历琤连踏几步,走入附近的浴室,又探出头对一动不动的阮粟道:“不进来吗?”
“哈?”阮粟还颇为迟钝。
“来洗澡。”历琤郑重其事,“要洗干净才能上药。”
“喔……”阮粟挠挠头,“好。”
他埋头跟上历琤的脚步,登入浴室里,这间屋子的浴室很大,四面是晶莹光亮的大理石砖,不管是地砖还是墙壁干净得没半点灰尘,闪闪烁着白光。
历琤不禁问道:“你经常打理?”
“是我经纪人。
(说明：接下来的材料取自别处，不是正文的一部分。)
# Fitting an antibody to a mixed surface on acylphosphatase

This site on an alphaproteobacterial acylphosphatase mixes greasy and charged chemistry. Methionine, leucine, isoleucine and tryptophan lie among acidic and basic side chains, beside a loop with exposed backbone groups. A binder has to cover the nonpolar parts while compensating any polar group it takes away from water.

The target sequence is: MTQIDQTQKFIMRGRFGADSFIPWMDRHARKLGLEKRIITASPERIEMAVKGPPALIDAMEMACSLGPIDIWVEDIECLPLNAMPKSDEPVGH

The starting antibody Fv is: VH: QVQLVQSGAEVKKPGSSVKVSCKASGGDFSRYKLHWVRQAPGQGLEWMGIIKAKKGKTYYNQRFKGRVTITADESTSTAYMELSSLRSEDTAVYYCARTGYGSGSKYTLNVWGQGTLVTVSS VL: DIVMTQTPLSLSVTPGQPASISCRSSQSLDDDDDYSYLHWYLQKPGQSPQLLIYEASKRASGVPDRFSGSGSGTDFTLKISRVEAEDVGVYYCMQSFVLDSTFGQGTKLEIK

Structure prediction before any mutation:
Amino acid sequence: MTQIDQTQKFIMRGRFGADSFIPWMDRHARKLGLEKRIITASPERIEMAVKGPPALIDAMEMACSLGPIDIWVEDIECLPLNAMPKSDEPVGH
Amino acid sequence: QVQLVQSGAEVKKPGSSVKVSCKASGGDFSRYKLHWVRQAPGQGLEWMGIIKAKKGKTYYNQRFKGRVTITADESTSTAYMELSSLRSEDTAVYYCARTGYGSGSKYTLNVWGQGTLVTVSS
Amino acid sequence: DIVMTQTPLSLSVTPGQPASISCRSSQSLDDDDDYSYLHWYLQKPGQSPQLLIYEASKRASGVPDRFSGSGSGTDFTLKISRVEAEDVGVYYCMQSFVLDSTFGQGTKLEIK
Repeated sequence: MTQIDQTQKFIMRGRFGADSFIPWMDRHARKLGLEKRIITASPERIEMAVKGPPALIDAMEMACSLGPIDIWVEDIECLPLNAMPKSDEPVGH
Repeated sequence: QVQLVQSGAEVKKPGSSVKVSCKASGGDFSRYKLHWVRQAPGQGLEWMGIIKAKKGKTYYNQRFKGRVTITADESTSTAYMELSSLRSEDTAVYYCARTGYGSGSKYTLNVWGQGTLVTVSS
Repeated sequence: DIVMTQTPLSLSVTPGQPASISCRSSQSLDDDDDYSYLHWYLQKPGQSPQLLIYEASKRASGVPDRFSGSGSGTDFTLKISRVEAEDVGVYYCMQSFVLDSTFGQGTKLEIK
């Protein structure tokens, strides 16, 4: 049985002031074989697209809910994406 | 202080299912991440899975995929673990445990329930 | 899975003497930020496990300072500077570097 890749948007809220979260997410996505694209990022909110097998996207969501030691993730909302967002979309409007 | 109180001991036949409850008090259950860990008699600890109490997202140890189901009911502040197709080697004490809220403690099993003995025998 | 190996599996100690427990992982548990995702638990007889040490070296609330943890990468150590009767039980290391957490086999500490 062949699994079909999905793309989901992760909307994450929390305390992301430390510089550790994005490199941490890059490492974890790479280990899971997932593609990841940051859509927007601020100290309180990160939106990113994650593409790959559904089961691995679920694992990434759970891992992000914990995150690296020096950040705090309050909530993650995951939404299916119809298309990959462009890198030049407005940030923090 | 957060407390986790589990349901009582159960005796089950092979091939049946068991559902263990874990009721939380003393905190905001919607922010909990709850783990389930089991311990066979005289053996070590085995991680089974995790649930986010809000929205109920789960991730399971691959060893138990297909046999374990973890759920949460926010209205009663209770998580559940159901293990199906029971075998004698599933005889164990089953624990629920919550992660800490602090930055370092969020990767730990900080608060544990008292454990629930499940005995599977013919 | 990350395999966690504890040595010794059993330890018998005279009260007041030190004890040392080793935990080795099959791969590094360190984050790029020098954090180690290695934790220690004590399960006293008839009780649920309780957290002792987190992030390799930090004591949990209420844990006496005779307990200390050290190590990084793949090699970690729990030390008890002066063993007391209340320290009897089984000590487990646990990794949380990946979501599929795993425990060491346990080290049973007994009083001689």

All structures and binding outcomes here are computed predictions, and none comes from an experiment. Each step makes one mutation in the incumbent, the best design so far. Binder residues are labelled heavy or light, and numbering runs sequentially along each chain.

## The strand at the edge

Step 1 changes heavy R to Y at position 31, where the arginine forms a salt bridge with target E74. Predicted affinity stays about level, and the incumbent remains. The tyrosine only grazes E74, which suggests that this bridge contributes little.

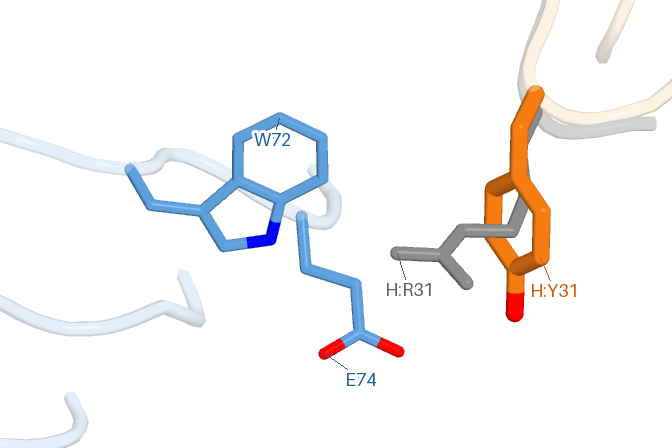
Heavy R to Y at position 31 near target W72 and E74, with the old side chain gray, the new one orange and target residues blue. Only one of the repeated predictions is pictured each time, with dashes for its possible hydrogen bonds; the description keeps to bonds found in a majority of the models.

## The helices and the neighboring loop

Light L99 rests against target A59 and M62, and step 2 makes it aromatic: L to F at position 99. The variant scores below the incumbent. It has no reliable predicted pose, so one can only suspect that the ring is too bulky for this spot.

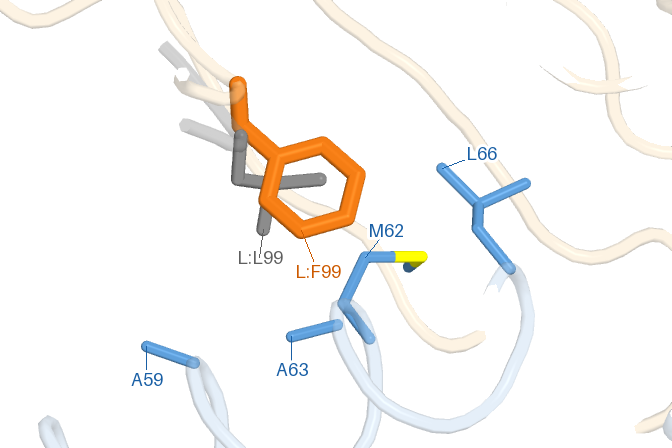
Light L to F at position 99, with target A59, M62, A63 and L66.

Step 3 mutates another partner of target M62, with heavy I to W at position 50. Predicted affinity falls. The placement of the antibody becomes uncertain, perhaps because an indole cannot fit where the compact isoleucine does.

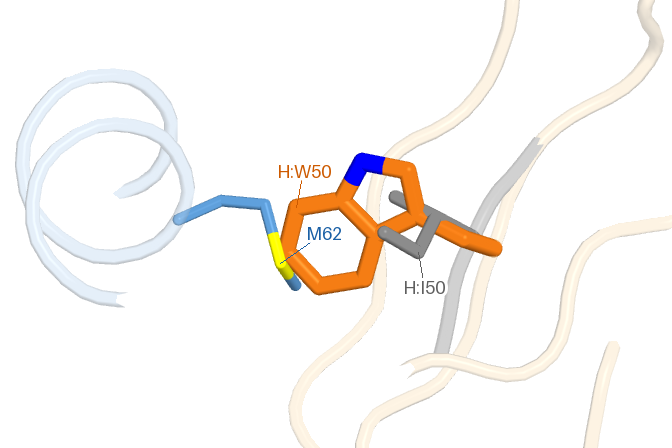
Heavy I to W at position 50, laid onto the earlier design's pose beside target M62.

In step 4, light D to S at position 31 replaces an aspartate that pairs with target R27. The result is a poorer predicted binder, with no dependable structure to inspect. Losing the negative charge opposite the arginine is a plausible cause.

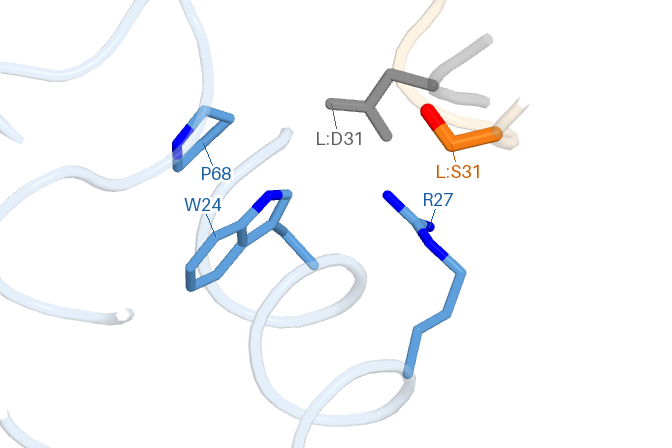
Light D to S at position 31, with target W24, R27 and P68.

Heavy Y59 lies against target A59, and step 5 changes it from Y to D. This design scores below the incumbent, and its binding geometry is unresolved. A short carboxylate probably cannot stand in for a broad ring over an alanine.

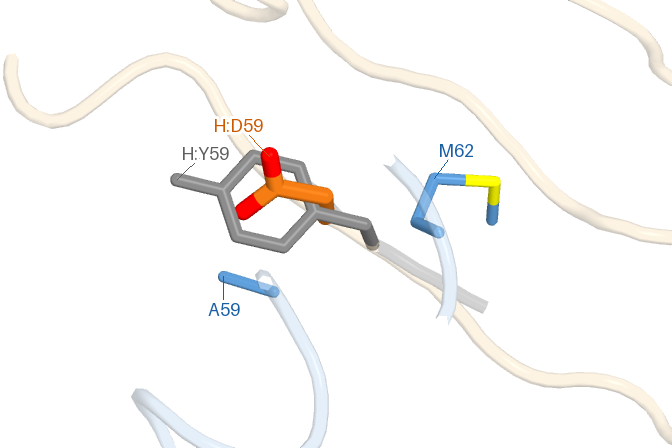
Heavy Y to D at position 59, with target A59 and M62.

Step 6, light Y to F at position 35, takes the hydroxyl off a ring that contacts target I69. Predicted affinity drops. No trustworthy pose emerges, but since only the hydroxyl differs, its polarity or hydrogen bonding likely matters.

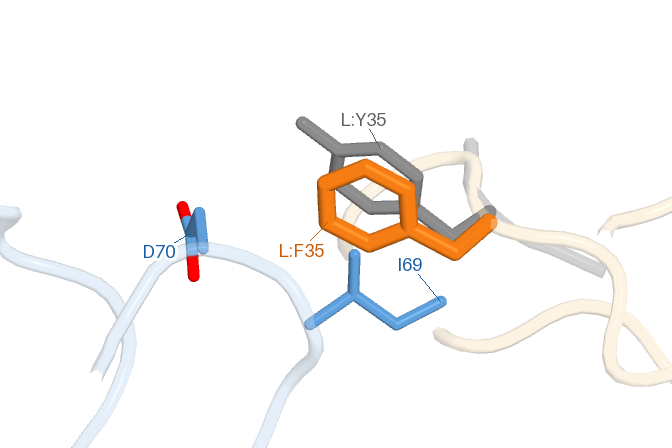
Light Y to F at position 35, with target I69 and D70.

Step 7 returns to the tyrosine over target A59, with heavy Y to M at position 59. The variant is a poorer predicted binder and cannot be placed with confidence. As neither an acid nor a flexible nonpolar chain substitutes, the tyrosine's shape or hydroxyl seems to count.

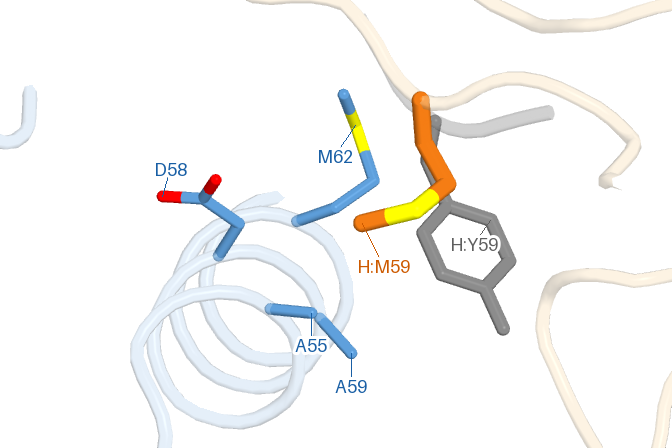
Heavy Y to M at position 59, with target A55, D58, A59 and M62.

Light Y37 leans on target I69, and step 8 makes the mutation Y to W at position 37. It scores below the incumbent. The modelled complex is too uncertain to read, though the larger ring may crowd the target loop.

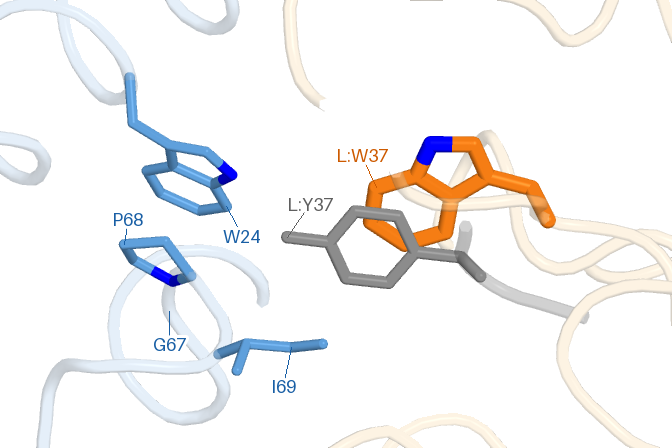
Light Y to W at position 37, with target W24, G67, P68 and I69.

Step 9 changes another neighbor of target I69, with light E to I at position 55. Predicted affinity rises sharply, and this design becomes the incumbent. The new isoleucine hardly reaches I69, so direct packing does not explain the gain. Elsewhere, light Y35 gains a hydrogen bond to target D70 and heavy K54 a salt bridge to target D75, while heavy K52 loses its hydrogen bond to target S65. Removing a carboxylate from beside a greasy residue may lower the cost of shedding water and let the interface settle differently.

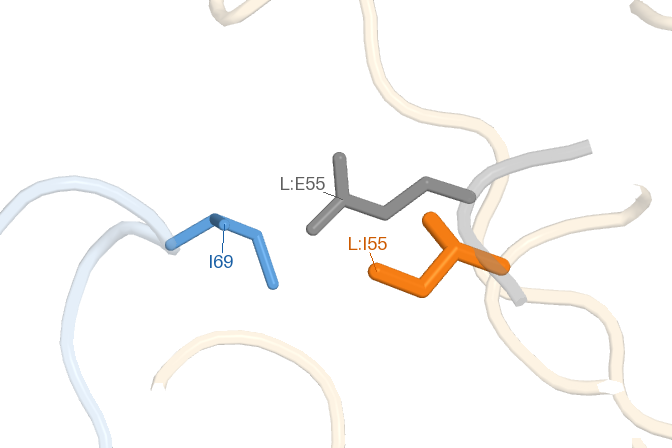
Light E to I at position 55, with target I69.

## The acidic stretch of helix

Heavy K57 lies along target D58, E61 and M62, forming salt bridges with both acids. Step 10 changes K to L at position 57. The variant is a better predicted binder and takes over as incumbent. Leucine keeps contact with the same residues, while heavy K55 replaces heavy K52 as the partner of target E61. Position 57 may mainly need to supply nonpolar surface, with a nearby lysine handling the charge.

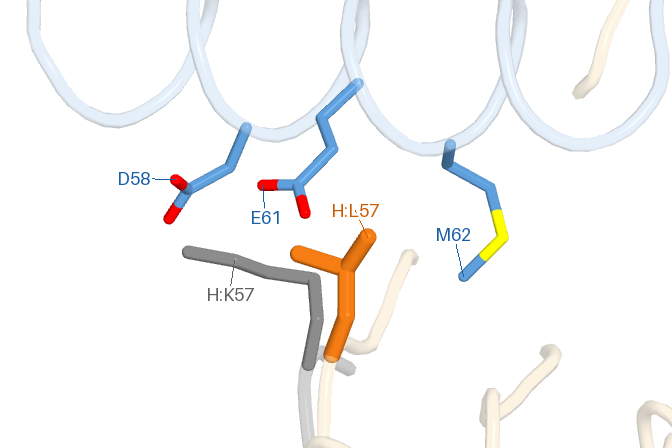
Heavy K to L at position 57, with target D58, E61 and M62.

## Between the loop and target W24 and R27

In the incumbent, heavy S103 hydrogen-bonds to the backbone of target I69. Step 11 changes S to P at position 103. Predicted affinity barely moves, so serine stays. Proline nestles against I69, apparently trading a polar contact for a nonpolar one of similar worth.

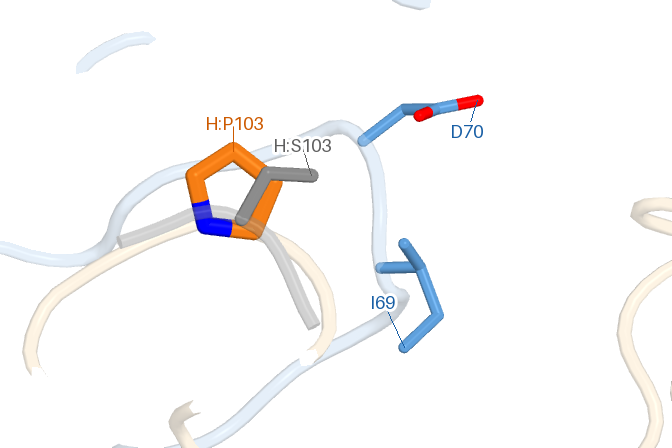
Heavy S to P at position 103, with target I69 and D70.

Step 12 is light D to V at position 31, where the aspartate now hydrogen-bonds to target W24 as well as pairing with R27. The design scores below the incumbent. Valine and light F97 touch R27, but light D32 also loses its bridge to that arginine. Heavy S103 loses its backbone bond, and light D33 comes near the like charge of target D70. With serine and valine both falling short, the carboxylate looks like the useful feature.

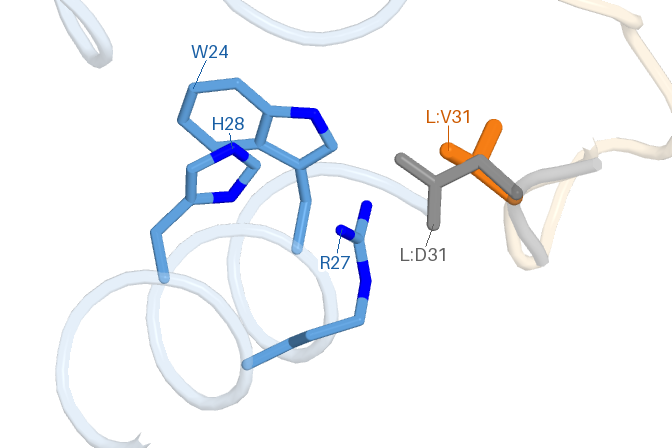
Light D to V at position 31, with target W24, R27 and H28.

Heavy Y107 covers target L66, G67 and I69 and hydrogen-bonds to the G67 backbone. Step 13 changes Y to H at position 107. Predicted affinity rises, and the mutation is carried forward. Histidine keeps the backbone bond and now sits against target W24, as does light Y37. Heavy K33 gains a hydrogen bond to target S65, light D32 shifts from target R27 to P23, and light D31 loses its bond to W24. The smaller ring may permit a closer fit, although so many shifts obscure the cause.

”阮粟无奈道:“他一见这屋子有地方脏,非得洗干净才行,我家他比我还清楚。”
“他对你很上心。”
阮粟笑了笑,同意道,“是呢,他很会照顾我。”
“唰——”一声,历琤骤然蹲身开了浴缸里的水龙头,里面的水喷涌而出,流满整个浴缸。
“你喜欢他吗?”历琤的手伸进水里试探温度,随口就问。
“是啊。”阮粟也回答的很随意。
历琤当即站了起来,迅速脱下黑色西装,里面白色透明衬衫让他的皮肤若隐若现,接着他又解除衬衫的纽扣,让上半身彻底袒露,直接了断。
阮粟憋住了呼吸,立马撇开头。
瞬间历琤把裤子也脱了,淡淡地问:“不过来吗?”
阮粟又扭头过来。只见,历琤已经坐在浴缸里面,由于有长期良好健身的关系,全|裸的身体线条流畅到如同希腊雕像般优美,皮肤不黑不白,恰好顺眼,而那张冷漠庄严的脸孔此时此刻懒懒散散,让整体淡然禁欲的气质变成异常性感。
阮粟倏地僵直身体。
历琤又问:“怎么了?”
“……没。”阮粟两步踏成一步,马上到达浴缸前,头低地不能再低。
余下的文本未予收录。